En relación con las críticas que han recibido algunos profesionales sobre los reclamos, la referente santacruceña no ocultó su malestar: “A mí lo que me causa es mucha tristeza, porque realmente yo no estuve un día o dos días, yo estuve años en el hospital. Y lo que han hecho los médicos, lo que hacen los médicos realmente, es lo que no se ve en televisión, o por ahí no cuentan”.
Además, reveló gestos de humanidad que suelen quedar fuera de foco en el debate público: “Un médico suele sacar plata de su bolsillo para pagar el pasaje a una mamá, el médico saca plata para que le compren una golosina a un nene, y que no sean reconocidos da mucha tristeza”.
En ese marco, pidió acompañar a los profesionales del hospital: “Eso solamente: apoyar a los médicos, y sobre todo a nuestro hospital Garrahan, y pedir que colaboren, que realmente los médicos trabajan, que no es como se dice el presidente que no trabajan, sí, realmente trabajan”.

Cabe señalar que el Hospital Garrahan atraviesa un conflicto profundo por reclamos salariales. Los profesionales de la salud —médicos, residentes, enfermeros y técnicos— han denunciado una “situación salarial crítica e insostenible”. Actualmente, los médicos residentes trabajan jornadas de hasta 70 horas semanales por salarios que no superan los 800.000 pesos, muy por debajo de la línea de pobreza.

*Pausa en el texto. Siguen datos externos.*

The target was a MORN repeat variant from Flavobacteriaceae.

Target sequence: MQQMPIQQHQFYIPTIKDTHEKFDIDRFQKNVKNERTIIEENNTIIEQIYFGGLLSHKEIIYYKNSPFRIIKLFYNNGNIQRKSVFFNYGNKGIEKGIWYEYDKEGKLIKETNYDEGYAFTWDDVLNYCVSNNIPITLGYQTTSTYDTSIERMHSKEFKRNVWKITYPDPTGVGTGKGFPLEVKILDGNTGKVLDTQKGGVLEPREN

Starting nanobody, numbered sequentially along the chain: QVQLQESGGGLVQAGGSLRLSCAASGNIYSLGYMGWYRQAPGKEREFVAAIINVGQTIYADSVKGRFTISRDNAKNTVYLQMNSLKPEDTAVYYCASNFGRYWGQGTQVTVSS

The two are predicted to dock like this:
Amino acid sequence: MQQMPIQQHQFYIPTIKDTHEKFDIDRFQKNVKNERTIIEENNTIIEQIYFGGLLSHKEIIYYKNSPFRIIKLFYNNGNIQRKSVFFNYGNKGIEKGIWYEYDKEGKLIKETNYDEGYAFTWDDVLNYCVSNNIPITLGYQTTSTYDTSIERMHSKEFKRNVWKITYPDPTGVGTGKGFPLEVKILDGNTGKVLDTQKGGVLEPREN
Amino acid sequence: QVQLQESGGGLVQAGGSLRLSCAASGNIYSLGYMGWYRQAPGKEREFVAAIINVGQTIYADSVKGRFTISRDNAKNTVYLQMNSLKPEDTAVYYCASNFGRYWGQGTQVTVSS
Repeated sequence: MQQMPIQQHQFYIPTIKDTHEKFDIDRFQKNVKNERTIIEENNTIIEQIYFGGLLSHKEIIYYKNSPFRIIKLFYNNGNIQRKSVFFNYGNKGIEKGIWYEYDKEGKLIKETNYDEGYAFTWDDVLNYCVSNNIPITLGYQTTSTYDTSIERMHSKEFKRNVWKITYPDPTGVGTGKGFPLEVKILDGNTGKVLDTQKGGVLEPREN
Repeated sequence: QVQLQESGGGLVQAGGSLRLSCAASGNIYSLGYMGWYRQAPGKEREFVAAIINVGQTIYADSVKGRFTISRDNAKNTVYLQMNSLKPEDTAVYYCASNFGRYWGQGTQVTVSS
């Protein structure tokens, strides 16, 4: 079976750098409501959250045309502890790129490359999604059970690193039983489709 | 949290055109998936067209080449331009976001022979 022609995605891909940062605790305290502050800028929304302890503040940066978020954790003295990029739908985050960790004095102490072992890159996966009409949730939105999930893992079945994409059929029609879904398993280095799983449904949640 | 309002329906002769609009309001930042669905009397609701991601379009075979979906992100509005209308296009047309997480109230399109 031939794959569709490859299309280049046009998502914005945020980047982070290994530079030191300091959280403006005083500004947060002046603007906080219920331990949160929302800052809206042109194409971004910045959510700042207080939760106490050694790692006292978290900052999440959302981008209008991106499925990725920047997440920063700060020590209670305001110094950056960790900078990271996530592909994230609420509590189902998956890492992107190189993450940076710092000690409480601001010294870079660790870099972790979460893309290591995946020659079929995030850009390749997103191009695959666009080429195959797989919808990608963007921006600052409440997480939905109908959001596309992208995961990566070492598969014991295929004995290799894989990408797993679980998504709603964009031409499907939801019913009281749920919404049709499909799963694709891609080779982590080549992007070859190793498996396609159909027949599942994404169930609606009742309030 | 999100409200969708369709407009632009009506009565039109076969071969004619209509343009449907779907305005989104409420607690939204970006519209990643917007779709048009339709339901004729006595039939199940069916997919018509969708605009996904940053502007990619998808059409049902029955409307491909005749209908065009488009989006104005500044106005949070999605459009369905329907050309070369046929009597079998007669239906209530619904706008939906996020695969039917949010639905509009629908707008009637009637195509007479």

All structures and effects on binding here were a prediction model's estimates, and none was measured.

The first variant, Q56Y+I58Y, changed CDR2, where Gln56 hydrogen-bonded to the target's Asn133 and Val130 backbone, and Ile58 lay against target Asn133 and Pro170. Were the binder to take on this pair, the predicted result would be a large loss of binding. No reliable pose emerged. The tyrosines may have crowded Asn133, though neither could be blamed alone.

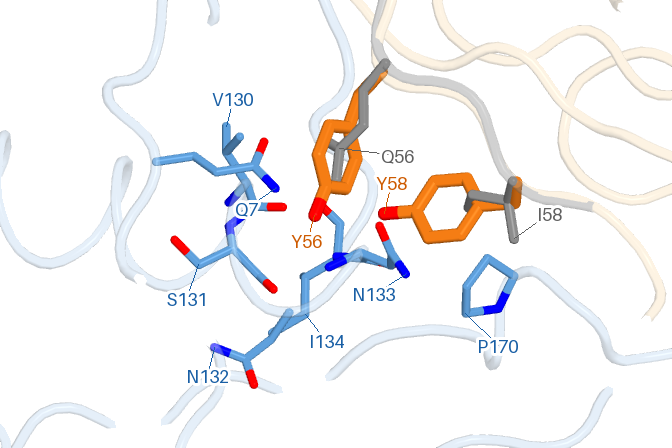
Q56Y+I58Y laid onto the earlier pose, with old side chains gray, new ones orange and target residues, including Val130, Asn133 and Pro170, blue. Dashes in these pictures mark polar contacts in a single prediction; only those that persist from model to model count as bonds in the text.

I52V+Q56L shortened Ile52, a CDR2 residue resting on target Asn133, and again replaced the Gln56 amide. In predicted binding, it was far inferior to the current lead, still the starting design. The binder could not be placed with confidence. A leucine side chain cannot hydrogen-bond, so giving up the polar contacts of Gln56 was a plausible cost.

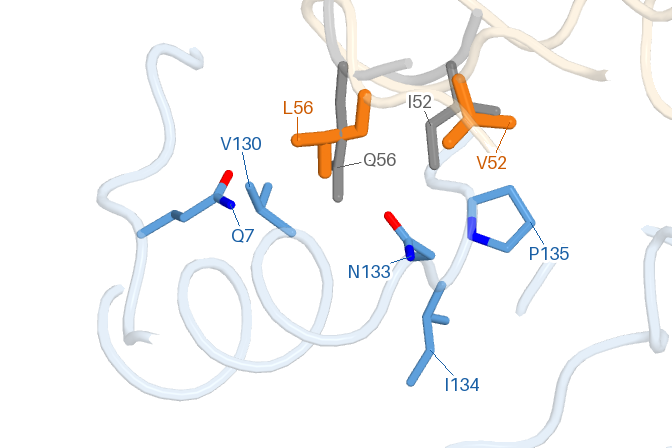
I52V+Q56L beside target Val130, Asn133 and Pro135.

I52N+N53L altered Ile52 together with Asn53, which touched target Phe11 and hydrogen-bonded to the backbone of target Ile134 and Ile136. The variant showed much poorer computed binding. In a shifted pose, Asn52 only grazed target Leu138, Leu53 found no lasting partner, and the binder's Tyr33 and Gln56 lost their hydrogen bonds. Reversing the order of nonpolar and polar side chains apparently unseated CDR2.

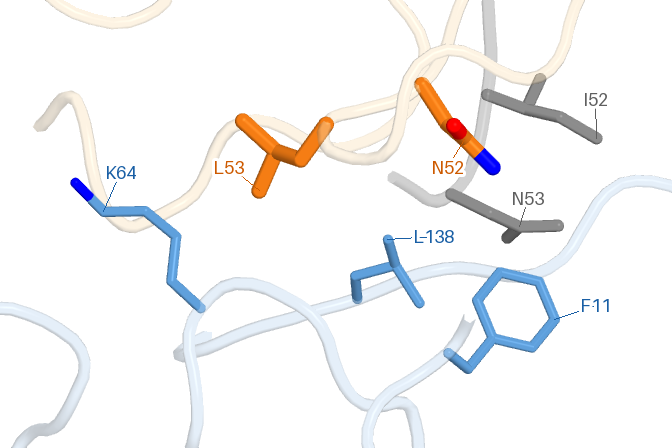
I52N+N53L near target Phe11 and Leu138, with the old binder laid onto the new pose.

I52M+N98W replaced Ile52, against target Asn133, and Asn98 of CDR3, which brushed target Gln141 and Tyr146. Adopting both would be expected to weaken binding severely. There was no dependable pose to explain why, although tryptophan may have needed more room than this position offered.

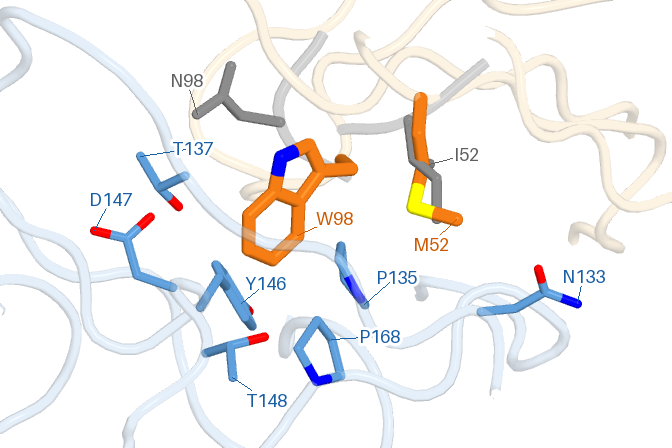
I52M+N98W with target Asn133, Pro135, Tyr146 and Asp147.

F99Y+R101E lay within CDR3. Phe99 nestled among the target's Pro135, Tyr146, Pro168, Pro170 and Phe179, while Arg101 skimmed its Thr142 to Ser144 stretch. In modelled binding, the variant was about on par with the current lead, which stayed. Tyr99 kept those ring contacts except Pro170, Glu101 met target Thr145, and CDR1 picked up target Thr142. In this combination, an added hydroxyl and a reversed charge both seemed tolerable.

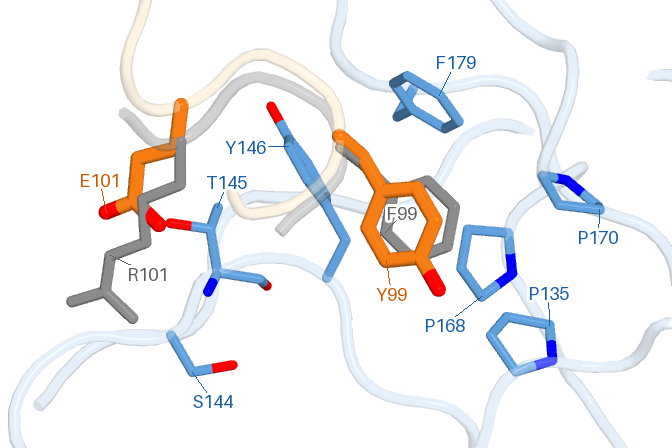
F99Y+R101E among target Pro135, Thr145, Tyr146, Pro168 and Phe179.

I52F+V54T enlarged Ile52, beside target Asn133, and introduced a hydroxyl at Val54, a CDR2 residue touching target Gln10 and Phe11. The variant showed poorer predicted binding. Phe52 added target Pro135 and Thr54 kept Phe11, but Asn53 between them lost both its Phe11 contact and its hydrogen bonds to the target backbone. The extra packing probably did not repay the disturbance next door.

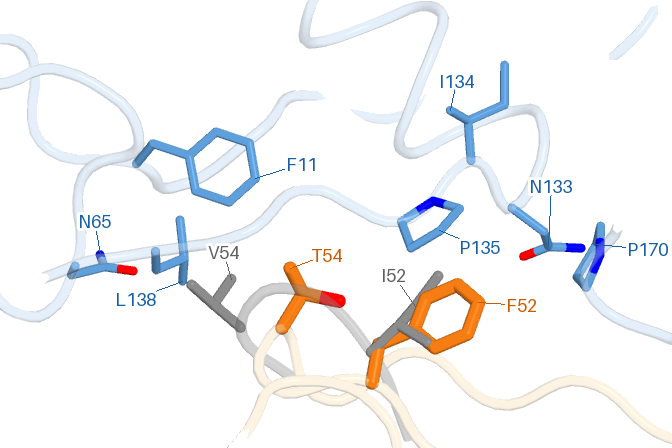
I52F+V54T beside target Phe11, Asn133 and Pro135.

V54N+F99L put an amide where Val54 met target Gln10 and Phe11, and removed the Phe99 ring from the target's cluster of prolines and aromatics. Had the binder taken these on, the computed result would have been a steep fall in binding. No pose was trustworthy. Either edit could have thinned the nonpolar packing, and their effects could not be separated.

Desde diciembre de 2023, los trabajadores aseguran haber sufrido una pérdida del 50% de su poder adquisitivo. El gobierno propuso un bono no remunerativo como paliativo, pero fue rechazado por los profesionales, quienes exigen una recomposición salarial estructural, con ajustes según inflación.
Las protestas se han intensificado. Se han realizado paros de 48 horas, clases públicas de RCP y reclamos en las calles. La última medida del gobierno fue el pedido de renuncia del Consejo de Administración del hospital, reemplazado por nuevos médicos. Pero los trabajadores consideran que “no se han tocado las causas de fondo” y aseguran que las protestas continuarán.
El Garrahan, que atiende pacientes de todo el país, depende en un 80% del Estado nacional y en un 20% del Gobierno porteño. Además de su rol asistencial, es un centro clave para la formación e investigación en salud pediátrica.
La voz de Teresa Ponce resume el sentir de cientos de familias santacruceñas que pasaron por los pasillos del Garrahan: “Seguimos poniéndole ficha y seguimos apostando por los médicos”, dijo y envió su apoyo y solidaridad a los profesionales. “Un abrazo gigante a todos los médicos, sobre todo en nuestro hospital.”